* [Task brief]:
Take every line from the listing below that includes "antibody" and copy it.

* [Given data]:
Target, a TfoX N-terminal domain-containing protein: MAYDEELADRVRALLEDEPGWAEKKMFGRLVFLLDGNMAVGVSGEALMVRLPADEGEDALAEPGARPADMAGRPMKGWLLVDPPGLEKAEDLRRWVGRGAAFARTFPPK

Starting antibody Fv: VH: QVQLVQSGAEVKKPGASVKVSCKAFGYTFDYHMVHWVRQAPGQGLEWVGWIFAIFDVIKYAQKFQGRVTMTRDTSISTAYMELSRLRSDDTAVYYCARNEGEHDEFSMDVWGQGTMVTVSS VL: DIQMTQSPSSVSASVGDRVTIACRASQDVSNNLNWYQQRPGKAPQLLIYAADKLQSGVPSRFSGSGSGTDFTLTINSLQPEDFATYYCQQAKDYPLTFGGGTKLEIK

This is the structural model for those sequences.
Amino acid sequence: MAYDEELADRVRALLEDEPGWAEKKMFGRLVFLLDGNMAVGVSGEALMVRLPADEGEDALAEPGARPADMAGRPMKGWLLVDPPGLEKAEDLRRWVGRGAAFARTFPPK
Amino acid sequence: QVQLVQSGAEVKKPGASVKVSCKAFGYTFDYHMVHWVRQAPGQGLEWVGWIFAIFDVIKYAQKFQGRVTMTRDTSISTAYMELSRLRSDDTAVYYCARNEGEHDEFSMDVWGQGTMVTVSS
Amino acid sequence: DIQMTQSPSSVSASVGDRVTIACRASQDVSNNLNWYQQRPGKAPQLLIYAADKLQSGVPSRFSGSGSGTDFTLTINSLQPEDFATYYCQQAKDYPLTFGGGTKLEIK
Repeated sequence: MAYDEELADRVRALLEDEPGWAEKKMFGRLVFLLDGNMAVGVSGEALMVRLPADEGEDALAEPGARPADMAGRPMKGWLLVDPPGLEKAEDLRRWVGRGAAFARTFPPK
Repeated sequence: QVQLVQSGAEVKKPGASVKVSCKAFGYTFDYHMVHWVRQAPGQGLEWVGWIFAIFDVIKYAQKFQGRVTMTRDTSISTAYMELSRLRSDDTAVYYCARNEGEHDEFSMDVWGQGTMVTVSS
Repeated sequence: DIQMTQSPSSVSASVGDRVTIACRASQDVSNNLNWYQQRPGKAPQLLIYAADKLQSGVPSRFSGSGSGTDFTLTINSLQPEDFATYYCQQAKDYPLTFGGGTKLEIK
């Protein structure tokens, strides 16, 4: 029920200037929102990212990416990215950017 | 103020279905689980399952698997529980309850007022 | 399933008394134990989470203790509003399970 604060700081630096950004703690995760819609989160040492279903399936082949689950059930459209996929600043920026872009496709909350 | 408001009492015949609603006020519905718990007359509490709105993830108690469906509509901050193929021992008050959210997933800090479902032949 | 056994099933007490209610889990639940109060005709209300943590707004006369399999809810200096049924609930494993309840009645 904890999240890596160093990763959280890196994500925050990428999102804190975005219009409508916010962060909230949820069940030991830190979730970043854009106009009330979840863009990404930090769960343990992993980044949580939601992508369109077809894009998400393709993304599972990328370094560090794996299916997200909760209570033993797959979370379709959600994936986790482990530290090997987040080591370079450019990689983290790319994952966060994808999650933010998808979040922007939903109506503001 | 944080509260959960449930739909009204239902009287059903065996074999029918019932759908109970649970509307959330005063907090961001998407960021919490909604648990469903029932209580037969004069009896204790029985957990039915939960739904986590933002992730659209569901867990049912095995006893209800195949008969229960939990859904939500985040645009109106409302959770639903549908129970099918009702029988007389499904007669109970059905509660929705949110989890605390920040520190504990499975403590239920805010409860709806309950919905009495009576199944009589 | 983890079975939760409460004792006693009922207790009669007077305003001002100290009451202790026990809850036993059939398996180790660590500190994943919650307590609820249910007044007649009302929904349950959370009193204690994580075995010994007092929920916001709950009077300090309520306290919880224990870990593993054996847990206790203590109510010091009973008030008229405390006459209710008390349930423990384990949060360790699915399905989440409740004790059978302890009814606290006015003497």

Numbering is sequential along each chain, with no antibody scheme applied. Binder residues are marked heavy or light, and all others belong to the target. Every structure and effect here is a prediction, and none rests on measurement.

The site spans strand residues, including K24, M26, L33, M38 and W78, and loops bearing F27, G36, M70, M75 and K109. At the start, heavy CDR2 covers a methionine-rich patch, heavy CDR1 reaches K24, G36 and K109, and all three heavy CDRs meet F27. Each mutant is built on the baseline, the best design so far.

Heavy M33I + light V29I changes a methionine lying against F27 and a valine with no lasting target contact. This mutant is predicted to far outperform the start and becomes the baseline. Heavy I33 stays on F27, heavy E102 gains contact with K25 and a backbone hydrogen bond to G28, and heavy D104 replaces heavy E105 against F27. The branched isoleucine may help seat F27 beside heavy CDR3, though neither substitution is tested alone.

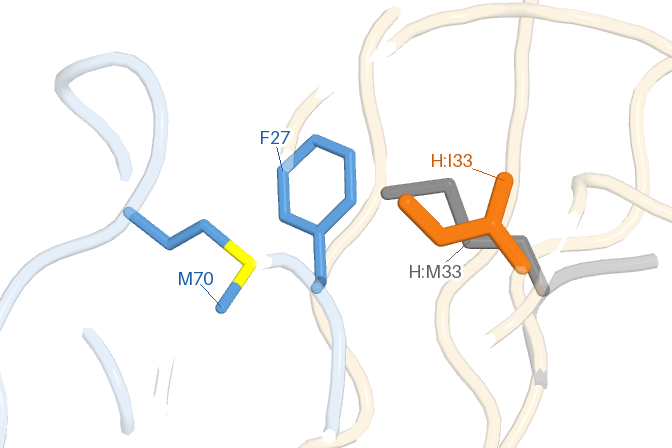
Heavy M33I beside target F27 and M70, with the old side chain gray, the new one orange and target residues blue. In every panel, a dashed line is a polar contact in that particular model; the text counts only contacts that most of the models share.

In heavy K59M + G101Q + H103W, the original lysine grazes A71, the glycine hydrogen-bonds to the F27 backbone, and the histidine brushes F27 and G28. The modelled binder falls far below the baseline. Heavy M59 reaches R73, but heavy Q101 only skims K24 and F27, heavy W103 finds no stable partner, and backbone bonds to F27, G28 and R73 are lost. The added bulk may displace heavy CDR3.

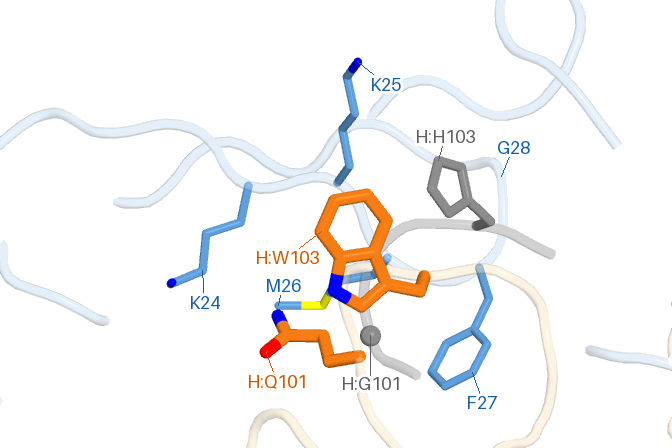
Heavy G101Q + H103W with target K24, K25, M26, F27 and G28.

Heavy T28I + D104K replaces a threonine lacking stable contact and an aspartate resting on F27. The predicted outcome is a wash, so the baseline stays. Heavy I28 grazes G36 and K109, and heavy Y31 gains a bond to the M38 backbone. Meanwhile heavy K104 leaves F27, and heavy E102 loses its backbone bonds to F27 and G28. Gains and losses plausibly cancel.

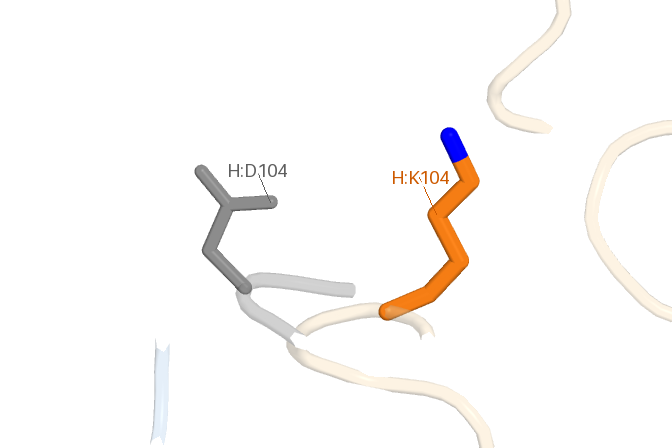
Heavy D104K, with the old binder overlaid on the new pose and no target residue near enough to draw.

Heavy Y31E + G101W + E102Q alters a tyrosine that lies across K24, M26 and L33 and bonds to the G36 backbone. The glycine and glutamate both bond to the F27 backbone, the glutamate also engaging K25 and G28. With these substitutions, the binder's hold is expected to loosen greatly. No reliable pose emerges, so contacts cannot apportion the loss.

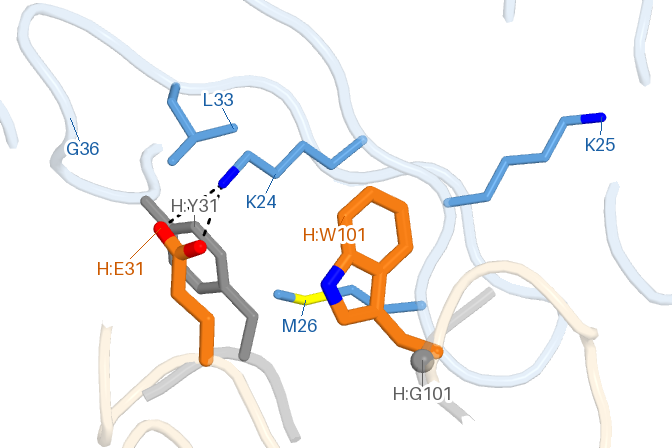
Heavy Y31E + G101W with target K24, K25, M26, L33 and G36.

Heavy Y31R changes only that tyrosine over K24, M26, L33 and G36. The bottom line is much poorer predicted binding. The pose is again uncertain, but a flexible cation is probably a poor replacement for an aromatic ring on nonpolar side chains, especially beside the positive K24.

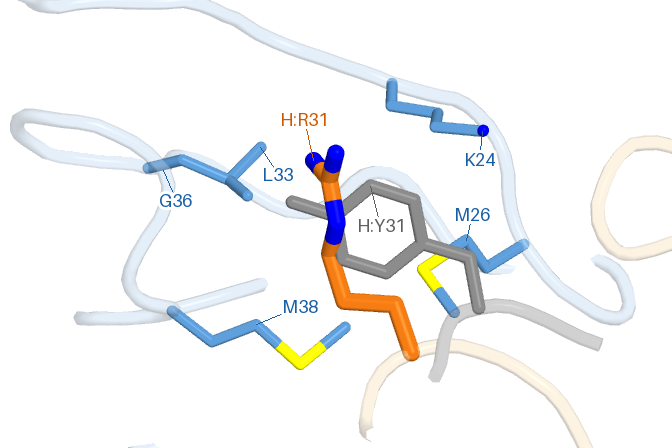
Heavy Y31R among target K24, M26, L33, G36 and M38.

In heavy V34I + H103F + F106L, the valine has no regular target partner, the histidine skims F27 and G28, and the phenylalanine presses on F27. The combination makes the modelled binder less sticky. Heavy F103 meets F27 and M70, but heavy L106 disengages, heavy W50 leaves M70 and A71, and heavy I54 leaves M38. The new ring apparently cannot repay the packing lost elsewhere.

* [Response for this exercise]:
Starting antibody Fv: VH: QVQLVQSGAEVKKPGASVKVSCKAFGYTFDYHMVHWVRQAPGQGLEWVGWIFAIFDVIKYAQKFQGRVTMTRDTSISTAYMELSRLRSDDTAVYYCARNEGEHDEFSMDVWGQGTMVTVSS VL: DIQMTQSPSSVSASVGDRVTIACRASQDVSNNLNWYQQRPGKAPQLLIYAADKLQSGVPSRFSGSGSGTDFTLTINSLQPEDFATYYCQQAKDYPLTFGGGTKLEIK
Numbering is sequential along each chain, with no antibody scheme applied. Binder residues are marked heavy or light, and all others belong to the target. Every structure and effect here is a prediction, and none rests on measurement.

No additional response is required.